Mardi 2 juillet 2019

Mieux comprendre certains types de cancers du sein grâce à l’analyse protéomique

Cette année, quatre études portées par des équipes du Centre ont été sélectionnées par le comité scientifique de l’American Society of Clinical Oncology (ASCO) pour être présentées lors de son congrès qui s’est tenu à Chicago le mois dernier. Parmi celles-ci, une étude sur le cancer du sein présentée par le Dr Nawale Hajjaji.

 

Mieux comprendre les sous-types de cancers du sein

 

Les cancers du sein restent la première cause de mortalité chez les femmes. Aujourd’hui les progrès réalisés dans l’analyse des gènes de la tumeur, notamment à travers des techniques innovantes comme les signatures génomiques qui étudient l’empreinte génétique de la tumeur, permettent de distinguer plusieurs types de cancers du sein, d’évaluer le risque de récidive et de personnaliser les traitements.

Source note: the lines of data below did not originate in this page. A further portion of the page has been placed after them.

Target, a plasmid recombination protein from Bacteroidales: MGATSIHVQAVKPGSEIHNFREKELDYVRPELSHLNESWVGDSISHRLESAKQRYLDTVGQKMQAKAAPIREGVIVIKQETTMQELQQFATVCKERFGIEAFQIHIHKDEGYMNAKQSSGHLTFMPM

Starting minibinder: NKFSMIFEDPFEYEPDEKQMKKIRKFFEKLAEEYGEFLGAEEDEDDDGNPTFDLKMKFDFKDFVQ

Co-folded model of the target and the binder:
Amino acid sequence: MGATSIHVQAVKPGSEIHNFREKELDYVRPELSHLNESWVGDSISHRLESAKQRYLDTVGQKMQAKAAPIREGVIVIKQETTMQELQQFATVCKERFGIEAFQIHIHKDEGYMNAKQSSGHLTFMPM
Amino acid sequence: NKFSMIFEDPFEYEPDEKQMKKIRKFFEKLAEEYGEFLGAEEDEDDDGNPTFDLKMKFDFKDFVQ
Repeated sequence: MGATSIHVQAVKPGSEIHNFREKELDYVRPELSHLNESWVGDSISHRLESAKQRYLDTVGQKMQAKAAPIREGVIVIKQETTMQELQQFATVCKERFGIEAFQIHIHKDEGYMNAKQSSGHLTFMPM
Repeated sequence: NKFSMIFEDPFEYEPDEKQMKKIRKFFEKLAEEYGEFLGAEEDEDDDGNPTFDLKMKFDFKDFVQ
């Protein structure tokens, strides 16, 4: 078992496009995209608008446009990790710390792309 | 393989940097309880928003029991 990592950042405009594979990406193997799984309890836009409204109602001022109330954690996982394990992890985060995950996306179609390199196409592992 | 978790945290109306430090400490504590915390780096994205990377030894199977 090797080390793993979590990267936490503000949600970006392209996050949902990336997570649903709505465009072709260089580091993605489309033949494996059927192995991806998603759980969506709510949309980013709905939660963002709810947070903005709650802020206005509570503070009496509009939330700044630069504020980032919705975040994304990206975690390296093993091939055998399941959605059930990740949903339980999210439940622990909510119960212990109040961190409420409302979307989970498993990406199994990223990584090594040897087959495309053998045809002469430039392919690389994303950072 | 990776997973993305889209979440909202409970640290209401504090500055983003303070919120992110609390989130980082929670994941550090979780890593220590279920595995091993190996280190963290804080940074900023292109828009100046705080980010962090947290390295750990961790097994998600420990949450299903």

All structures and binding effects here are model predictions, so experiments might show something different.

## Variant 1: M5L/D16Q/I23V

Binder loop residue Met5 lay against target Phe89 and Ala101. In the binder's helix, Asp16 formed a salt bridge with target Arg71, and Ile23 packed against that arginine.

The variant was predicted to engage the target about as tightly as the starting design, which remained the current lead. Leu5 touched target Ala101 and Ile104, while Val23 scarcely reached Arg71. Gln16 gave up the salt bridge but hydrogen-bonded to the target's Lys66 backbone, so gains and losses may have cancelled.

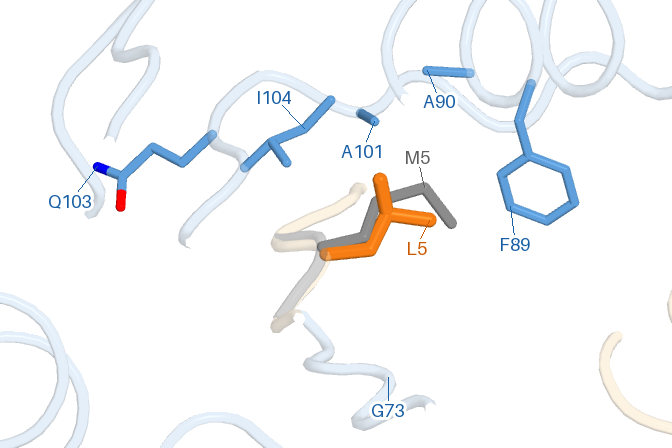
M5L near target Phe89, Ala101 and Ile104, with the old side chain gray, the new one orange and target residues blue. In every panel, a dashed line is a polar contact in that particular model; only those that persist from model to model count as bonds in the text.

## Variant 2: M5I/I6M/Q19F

En effet, le cancer du sein est une maladie dite hétérogène : il existe plusieurs types de tumeurs, qui seront traitées différemment. Les cancers du type Luminal A et Luminal B restent les plus fréquents.

L’étude portée par le Dr Nawale HAJJAJI pour le Comité Sénologie et le Dr Yves Marie ROBIN pour le Département de Biopathologie a été réalisée en collaboration avec le laboratoire de recherche Inserm PRISM à Lille. Cette étude s’intéresse au sous-type Luminal A et a pour objectif de mieux comprendre pourquoi certaines femmes dont les tumeurs sont classées dans cette catégorie dite non agressive, ont malgré tout un risque de récidive élevé.

 

L’étude des cancers du sein du type Luminal A

 

Le sous-type Luminal A est généralement non agressif avec un risque de récidive peu élevé. Cependant, certaines femmes dont le cancer du sein est du type Luminal A ont un risque de récidive élevé.

L'enjeu de cette étude est de mieux comprendre ce sous-type Luminal A à haut risque de récidive afin de proposer un traitement toujours plus adapté et personnalisé aux caractéristiques de la maladie de la patiente.

Pour mieux comprendre ce profil Luminal A, l’étude propose une analyse approfondie de l’empreinte de ces cancers par une méthode appelée protéomique.

 

L’analyse protéomique des cancers du sein Luminal A à haut risque

 

L'expression de nombreux gènes est altérée lors de la transformation cancéreuse des cellules et lors de la progression tumorale. Ces modifications se traduisent notamment par des altérations des protéines présentes dans la tumeur. L'analyse protéomique permet l'étude globale des protéines et de leurs modifications afin de mieux les comprendre et mieux orienter le traitement.

L’étude présentée à l’ASCO par le Dr Hajjaji se base sur 222 patientes du Centre Oscar Lambret ayant bénéficié du test Prosigna ®. Parmi ces femmes, 129 avaient des cancers du sein classé dans le sous-type Luminal A, et parmi elles 19% avaient un risque de récidive élevé (c'est-à-dire supérieur ou égal à 15% dans les 10 ans).

Cette étude a analysé chez chacune de ces patientes à risque élevé, plus de 1 500 protéines. Le profil des protéines obtenu a montré que ces cancers du sein Luminal A à haut risque ont probablement un défaut d’activation de l’inflammation et du système immunitaire qui les rend plus agressifs.

Cette découverte permet de mieux comprendre les caractéristiques de ce groupe de tumeurs.  Les auteurs de cette étude espèrent que la caractérisation protéomique servira à terme à développer des traitements toujours plus personnalisés.